Date of Award

Spring 1-1-2019

Document Type


Degree Name

Doctor of Philosophy (PhD)

First Advisor

Naomi P. Friedman

Second Advisor

Marie T. Banich

Third Advisor

Matthew C. Keller

Fourth Advisor

Soo H. Rhee

Fifth Advisor

Marissa A. Ehringer


The conception of the Research Domain Criteria (RDoC) apotheosized integration across differing biostatistical domains in studying psychiatric dysfunction. For example, an RDoC aim is the integration of MRI imaging and genetics, which represent differing foundations for the biological etiology of psychiatric and cognitive states. Though seemingly distal, recent work in both fields suggests that psychological phenomena are not represented by simple a proiri hypothesized candidates; instead we require large-data statistical approaches to find pathways for detection and treatment. That is to say, as genetics moves towards more whole-genome approaches, imaging moves towards more whole-brain approaches, and these whole-system approaches will likely be useful for research and clinical practice in the future. Imaging genetics, the field of study at the intersection of these biostatical perspectives, is unequipped to integrate these distal whole-system practices at the current time, with the most popular current approaches in imaging genetics resorting back to the antiquated candidate gene methods that failed to find replicable results.

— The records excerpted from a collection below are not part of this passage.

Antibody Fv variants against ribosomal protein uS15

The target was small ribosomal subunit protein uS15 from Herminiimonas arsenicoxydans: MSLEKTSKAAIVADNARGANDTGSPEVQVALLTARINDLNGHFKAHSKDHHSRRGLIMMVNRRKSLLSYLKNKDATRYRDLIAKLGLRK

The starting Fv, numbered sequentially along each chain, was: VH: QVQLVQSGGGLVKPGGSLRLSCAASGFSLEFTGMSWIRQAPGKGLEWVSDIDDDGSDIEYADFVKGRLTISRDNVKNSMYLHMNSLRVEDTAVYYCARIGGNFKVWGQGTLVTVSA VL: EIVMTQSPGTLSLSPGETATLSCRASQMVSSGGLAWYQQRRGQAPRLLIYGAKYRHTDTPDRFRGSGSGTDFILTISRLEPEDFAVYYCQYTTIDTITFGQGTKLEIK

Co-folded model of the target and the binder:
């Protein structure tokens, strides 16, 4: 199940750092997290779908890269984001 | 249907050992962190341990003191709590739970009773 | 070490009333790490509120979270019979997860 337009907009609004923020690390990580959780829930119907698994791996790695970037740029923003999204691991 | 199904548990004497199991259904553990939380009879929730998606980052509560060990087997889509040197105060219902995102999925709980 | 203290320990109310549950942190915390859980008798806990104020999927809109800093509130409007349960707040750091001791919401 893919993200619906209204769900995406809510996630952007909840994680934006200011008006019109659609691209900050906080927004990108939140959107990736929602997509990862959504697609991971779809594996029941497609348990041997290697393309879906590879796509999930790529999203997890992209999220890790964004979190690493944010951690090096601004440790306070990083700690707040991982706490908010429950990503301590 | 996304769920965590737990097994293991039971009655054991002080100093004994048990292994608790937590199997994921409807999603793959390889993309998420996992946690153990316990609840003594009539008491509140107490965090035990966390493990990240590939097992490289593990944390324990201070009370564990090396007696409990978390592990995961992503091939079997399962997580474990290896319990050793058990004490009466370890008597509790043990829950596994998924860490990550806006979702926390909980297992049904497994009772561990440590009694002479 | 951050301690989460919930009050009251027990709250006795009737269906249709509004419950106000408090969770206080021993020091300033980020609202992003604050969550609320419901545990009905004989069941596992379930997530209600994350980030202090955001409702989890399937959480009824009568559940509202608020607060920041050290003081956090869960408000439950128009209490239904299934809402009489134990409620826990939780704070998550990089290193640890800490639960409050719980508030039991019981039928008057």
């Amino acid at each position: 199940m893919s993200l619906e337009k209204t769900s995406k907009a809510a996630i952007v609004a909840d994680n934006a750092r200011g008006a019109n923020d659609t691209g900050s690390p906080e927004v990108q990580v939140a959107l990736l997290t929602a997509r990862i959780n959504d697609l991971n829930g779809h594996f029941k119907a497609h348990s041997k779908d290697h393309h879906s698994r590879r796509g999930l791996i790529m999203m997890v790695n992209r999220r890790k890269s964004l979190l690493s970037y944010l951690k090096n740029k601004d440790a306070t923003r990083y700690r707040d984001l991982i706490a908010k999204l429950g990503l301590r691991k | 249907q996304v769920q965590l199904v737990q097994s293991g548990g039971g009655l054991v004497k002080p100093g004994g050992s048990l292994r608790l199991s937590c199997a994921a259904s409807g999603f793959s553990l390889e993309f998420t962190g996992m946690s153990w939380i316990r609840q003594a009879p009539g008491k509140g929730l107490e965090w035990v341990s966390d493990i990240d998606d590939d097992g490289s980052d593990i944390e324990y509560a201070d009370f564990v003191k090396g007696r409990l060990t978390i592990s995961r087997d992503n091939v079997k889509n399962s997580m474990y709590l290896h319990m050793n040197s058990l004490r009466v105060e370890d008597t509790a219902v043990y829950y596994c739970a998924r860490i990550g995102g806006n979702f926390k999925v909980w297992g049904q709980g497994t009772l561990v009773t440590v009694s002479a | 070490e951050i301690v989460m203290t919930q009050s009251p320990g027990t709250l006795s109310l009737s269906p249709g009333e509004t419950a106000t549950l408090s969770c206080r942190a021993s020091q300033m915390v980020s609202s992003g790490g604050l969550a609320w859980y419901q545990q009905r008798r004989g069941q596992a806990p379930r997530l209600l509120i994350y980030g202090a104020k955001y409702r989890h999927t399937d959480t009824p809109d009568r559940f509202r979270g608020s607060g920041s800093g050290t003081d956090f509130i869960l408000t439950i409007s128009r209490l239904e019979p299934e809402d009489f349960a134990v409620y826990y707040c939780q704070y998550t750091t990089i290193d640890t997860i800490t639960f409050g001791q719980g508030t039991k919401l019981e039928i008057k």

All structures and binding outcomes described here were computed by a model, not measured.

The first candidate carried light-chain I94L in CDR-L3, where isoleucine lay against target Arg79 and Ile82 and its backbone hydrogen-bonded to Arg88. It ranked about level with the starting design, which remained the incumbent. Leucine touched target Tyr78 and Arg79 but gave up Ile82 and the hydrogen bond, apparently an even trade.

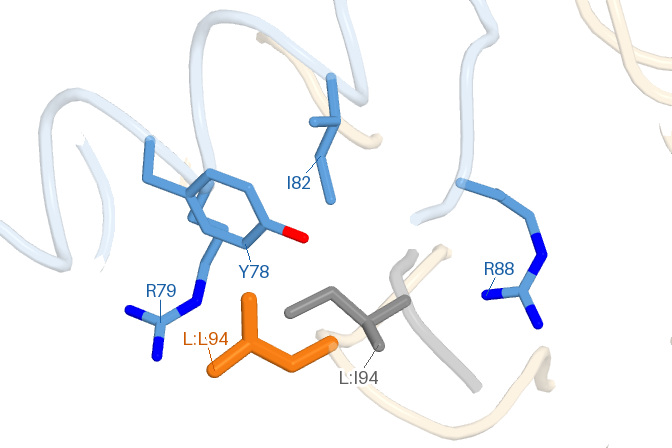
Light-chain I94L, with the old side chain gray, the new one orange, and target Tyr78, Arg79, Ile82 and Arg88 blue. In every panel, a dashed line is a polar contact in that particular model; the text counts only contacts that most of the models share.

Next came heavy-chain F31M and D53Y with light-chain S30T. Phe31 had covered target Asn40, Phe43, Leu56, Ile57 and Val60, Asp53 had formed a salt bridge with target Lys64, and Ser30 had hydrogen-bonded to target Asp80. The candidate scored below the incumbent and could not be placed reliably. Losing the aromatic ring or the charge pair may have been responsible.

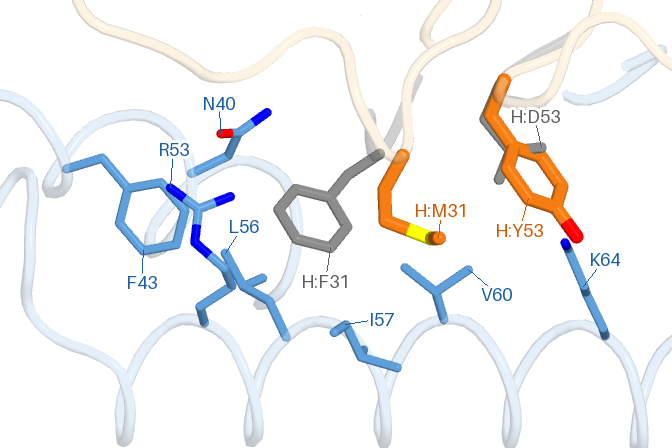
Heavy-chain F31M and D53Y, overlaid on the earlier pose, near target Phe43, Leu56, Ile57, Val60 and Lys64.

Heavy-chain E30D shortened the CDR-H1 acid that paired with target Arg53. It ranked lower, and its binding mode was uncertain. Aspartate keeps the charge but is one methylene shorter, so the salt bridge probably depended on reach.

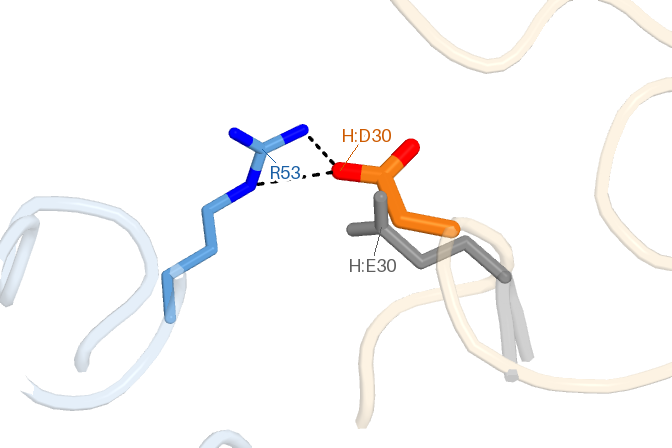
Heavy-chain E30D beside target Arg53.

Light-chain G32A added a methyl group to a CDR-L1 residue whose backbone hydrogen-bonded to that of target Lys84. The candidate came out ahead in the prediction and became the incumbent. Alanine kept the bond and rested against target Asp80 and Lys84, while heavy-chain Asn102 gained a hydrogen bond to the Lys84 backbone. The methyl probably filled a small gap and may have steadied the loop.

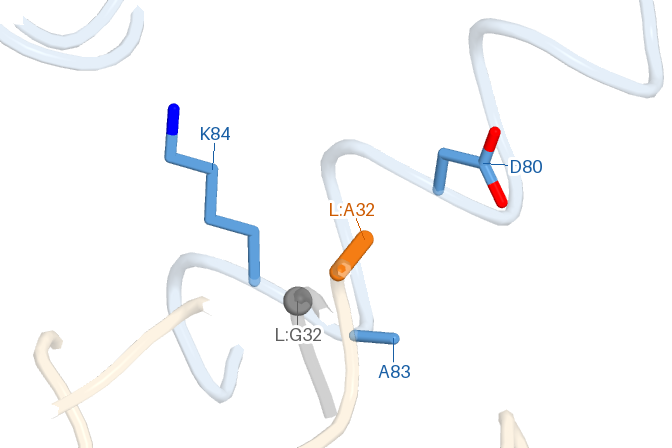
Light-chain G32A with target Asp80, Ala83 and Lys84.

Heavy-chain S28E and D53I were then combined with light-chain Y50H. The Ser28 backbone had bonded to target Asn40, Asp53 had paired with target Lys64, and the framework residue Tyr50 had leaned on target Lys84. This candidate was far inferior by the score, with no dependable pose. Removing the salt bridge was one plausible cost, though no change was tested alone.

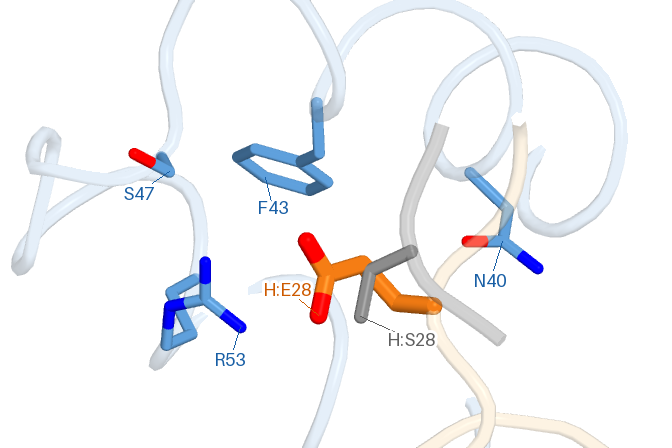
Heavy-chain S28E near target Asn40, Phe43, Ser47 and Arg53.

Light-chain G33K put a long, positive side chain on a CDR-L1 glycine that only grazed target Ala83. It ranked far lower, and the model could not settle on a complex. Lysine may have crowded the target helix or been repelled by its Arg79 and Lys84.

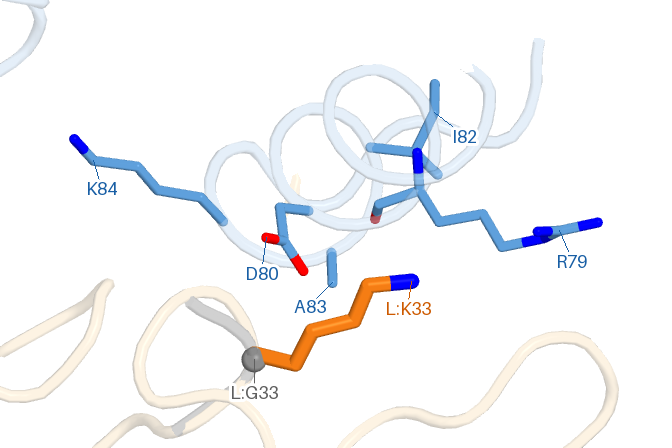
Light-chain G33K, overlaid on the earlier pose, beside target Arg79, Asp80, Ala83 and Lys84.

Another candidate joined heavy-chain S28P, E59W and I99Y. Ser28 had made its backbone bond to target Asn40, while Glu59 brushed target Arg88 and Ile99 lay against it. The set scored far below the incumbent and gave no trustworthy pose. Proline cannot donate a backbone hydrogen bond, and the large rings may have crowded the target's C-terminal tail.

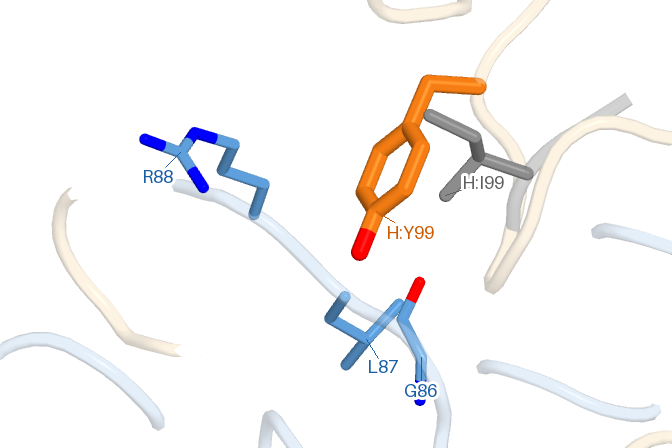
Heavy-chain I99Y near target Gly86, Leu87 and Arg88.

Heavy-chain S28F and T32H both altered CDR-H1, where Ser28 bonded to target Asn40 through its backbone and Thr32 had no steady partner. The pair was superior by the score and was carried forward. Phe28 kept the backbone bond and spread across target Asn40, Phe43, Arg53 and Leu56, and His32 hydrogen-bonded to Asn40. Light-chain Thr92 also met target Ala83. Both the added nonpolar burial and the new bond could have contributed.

The purpose of this dissertation is to offer a framework for (some) integration in these fields at the whole-brain whole-genome (WBWG) level. While not exhaustive, the research, procedures, scripts, and methods here will help navigate this translational space. Study 1 demonstrates an approach to high-resolution mapping using the classical twin design to find patterns of association across the human cortex at high resolution for a dimensional measure of depression and a related psychiatric behavior. We then integrate these mapping results with results from the whole-genome and whole-brain literature more broadly in a big data framework. Study 2 demonstrates the effectiveness of whole-brain models as phenotypes for genetic studies of intelligence and discusses some practices for the application of whole-brain phenotypes in genetic studies. Finally, Study 3 conducts a whole-genome association study of cEF and uses the patterns across the genome to implicate particular biological/neurological pathways for analysis. The final chapter returns to discuss each study and how it fits into the general Whole-Brain Whole-Genome framework we lay out in chapter 1.